▶ _Problem to solve_:
Each line of the listing where "helical" appears should be reported.

▶ _Records shown_:
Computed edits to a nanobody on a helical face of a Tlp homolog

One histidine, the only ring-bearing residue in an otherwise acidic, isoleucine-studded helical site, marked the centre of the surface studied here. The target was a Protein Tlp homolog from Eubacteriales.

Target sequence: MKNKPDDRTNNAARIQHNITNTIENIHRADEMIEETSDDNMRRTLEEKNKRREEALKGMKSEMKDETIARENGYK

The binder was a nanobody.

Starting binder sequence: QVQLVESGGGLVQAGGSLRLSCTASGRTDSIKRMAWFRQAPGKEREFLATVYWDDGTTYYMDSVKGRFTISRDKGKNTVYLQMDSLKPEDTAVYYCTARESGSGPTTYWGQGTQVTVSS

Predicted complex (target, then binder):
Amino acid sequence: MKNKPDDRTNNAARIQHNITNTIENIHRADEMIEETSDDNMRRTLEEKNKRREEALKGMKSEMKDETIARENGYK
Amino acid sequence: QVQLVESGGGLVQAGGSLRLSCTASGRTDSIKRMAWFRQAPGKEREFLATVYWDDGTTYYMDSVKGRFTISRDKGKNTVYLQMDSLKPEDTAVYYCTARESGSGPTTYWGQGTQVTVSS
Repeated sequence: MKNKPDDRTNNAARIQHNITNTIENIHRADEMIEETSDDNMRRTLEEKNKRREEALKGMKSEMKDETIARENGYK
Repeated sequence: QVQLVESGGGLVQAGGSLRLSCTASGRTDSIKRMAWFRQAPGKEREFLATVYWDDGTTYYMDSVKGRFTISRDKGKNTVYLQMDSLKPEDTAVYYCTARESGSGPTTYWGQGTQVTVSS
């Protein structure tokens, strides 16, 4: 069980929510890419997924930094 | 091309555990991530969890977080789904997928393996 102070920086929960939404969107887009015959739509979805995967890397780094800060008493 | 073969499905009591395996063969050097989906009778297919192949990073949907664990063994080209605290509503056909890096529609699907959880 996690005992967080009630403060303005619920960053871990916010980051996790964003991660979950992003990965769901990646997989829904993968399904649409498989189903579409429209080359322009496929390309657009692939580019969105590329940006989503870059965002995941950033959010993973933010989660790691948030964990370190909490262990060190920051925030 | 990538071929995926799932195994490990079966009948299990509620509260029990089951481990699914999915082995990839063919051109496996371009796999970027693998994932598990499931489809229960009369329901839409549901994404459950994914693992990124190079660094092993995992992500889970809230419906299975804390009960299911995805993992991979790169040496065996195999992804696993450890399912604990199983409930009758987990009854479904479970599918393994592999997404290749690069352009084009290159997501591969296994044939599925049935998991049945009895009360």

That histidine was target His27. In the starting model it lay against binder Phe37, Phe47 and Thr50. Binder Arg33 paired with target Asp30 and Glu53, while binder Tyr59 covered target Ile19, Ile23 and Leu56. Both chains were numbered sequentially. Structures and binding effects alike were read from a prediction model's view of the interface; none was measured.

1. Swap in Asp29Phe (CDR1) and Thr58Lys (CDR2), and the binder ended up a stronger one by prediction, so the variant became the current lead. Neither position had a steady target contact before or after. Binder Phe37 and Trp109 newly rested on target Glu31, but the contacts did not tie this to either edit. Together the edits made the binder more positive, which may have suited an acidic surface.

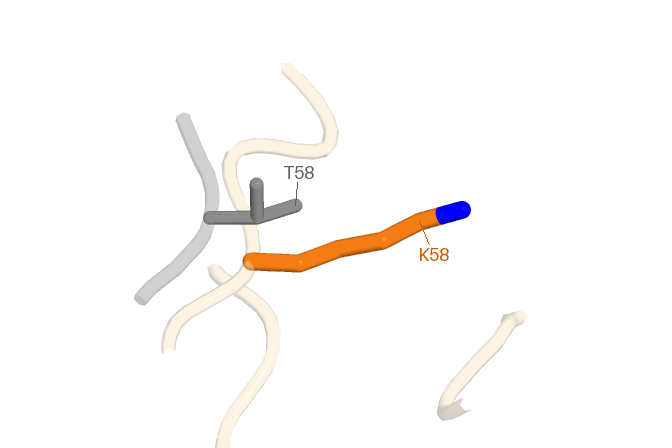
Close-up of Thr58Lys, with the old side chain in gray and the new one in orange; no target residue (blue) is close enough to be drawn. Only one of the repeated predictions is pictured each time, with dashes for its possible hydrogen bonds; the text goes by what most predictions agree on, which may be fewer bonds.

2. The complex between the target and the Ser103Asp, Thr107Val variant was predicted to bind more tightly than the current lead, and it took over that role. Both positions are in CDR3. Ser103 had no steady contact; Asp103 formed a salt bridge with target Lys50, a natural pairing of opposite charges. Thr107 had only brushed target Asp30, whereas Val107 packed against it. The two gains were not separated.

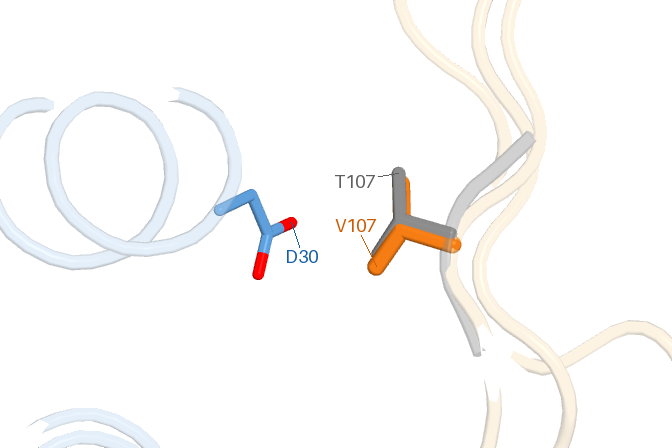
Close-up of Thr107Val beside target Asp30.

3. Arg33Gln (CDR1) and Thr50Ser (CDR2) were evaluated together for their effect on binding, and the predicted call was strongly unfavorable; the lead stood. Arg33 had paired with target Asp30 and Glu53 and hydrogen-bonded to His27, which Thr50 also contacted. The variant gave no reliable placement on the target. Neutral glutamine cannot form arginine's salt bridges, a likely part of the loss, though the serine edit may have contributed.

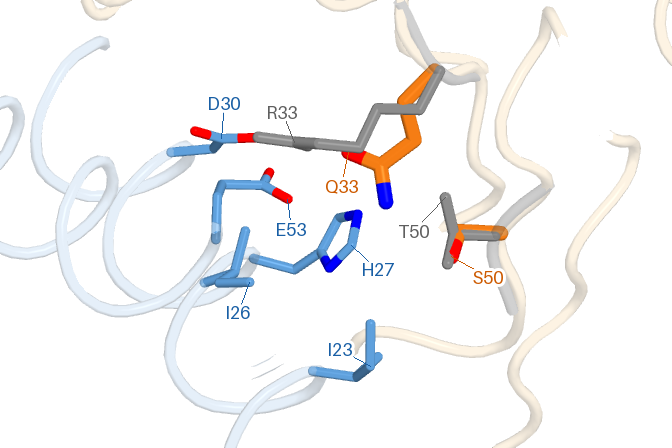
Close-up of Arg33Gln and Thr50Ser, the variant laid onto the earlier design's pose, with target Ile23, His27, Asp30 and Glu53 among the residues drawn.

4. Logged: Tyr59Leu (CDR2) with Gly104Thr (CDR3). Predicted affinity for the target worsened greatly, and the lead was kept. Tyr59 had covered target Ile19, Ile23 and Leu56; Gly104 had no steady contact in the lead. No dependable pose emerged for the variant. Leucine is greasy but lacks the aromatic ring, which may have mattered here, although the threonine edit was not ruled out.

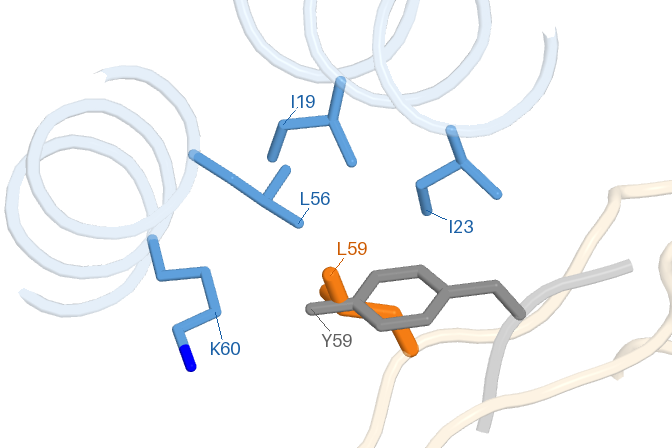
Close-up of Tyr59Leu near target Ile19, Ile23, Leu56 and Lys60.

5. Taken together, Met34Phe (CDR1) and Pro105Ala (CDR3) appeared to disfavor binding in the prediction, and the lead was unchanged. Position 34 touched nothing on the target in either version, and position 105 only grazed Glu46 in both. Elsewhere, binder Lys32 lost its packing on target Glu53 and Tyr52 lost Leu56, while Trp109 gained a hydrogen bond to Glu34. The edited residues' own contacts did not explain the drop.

▶ _Finished exercise_:
Computed edits to a nanobody on a helical face of a Tlp homolog
One histidine, the only ring-bearing residue in an otherwise acidic, isoleucine-studded helical site, marked the centre of the surface studied here. The target was a Protein Tlp homolog from Eubacteriales.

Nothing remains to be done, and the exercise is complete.